А вдруг смысл всего и есть он сам, как явление природы, сосредоточенное ею в человеке? Зачем, в самом деле, искать смысл за его собственными пределами? Где-то на стороне? Это, пожалуй, смешно. И нелепо.
Ведь все остальное, существующее в мире, лишено мысли в ее столь же сильном развитии, таким развитием обладает только человек, значит, только человеку, и никому больше, и дано нести этот крест смысла. Ему и вменяется в обязанность вписать мысль в природу, соединить их. А если так, то и не должно быть, чтобы природа ограничила мысль человека о самом себе. Если, конечно, она не пошутила над ним. Если в своей собственной истории она не отвела ему роль (мыслящего?) мотылька. Ведь только дай мотыльку долгую жизнь, он тут же и заполнит, и застит собою весь белый свет!

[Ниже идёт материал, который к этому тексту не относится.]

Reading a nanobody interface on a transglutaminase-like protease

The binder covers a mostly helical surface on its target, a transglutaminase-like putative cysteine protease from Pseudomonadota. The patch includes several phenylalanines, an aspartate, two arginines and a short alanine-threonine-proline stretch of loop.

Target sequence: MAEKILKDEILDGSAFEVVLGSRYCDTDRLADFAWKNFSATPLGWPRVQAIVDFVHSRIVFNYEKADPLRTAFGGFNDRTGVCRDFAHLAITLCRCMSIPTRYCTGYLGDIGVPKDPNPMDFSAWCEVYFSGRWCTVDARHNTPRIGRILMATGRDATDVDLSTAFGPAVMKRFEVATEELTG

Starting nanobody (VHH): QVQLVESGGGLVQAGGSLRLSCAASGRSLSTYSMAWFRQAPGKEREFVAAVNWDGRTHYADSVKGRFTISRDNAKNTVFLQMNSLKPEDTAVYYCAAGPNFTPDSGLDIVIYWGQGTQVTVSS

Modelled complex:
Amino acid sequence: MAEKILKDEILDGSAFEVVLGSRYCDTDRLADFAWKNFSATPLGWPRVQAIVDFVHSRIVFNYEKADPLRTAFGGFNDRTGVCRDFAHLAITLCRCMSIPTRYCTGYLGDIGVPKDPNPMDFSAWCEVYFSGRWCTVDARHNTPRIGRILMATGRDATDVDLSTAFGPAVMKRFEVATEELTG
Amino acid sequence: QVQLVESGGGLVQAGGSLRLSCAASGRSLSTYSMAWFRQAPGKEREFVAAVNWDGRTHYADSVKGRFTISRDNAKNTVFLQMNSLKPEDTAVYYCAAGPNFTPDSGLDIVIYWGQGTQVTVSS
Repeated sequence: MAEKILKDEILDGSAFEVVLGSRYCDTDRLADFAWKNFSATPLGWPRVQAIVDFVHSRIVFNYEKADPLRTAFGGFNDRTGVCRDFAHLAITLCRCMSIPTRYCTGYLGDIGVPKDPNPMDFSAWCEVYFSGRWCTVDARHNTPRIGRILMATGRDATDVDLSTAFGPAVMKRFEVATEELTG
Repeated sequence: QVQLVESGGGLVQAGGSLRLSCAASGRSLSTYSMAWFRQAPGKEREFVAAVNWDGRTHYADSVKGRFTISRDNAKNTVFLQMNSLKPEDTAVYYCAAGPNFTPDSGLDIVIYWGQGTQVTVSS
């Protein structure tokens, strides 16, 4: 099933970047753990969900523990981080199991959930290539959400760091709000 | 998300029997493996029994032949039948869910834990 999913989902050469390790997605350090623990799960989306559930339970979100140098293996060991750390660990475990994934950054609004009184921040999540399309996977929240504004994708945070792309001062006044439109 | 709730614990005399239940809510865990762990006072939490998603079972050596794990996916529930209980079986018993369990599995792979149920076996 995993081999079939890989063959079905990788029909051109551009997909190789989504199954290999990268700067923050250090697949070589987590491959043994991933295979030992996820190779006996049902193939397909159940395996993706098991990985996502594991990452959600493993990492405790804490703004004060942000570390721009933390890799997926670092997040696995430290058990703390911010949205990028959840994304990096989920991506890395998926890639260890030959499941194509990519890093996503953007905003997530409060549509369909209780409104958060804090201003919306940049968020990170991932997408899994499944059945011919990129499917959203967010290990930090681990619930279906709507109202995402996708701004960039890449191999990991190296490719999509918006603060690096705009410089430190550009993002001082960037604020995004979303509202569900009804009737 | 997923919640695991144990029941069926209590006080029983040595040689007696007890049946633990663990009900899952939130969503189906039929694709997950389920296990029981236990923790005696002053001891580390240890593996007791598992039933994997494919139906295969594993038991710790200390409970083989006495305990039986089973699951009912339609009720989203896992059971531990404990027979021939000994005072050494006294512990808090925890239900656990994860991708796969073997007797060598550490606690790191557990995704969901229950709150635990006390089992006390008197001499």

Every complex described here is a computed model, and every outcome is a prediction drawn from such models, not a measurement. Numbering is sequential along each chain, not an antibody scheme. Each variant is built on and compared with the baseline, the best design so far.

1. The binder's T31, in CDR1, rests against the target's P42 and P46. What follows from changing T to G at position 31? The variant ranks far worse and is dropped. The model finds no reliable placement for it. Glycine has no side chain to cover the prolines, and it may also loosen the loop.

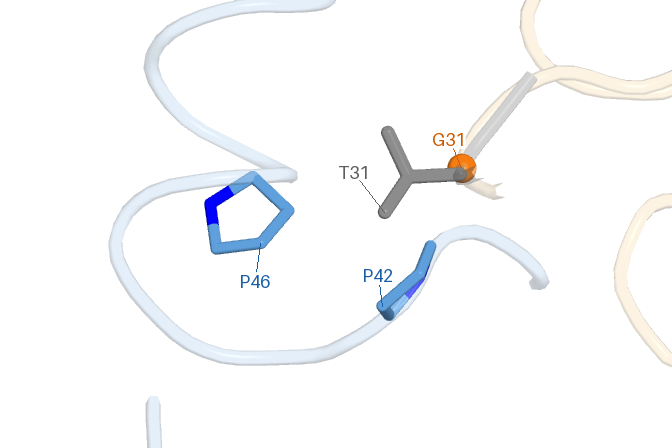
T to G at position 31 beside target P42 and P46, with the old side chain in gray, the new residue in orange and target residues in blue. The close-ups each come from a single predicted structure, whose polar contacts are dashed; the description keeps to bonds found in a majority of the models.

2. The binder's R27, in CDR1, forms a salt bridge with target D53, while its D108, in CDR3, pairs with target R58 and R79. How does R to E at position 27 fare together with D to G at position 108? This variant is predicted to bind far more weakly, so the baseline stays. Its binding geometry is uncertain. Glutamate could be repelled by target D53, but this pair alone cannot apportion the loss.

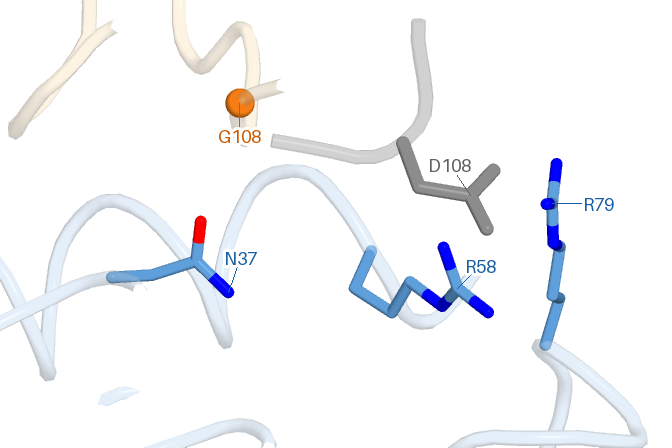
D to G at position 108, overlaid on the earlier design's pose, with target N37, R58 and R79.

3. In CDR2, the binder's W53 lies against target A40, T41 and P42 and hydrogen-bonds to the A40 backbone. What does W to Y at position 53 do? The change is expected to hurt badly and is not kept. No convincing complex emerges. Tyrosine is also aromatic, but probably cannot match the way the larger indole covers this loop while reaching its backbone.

Итак, я требую! Той мысли, которой у меня нет и не было никогда, до которой я так и не дожил, зато дожил до тех часов и минут, когда отсутствие этой мысли приобретает свой конечный результат. То, чего нет, тоже, оказывается, имеет свой результат! Вот я и требую до сих пор, до последнего вздоха то, чего не имел никогда.
И вспоминаю, что многие мои поступки были не чем иным, как неистовым, но бессознательным протестом против моей проклятой ограниченности: «Все меняется, кроме образа мыслей людей!»
Вспоминаю, что до наступления старости я надеялся сам совершить это открытие в самом себе, сам, своими силами.
Не удалось... Единственное, что удалось — многие-многие годы протянуть в этой надежде...
Удалось тешить себя своей личной невинностью. Дескать, не я, а человечество само для себя завело множество болезней, само изобрело такую жизнь, которая умерщвляет человека уже лет в семьдесят, в детском возрасте, а эта повальная детская смертность и не дала возможности развиться мысли взрослой. Дескать, мы попросту не успеваем до нее дожить — до разумно практической мысли, до теоретически обоснованной жизни, Я вот если и успел проникнуться ею, так только как догадкой, неясной и далекой.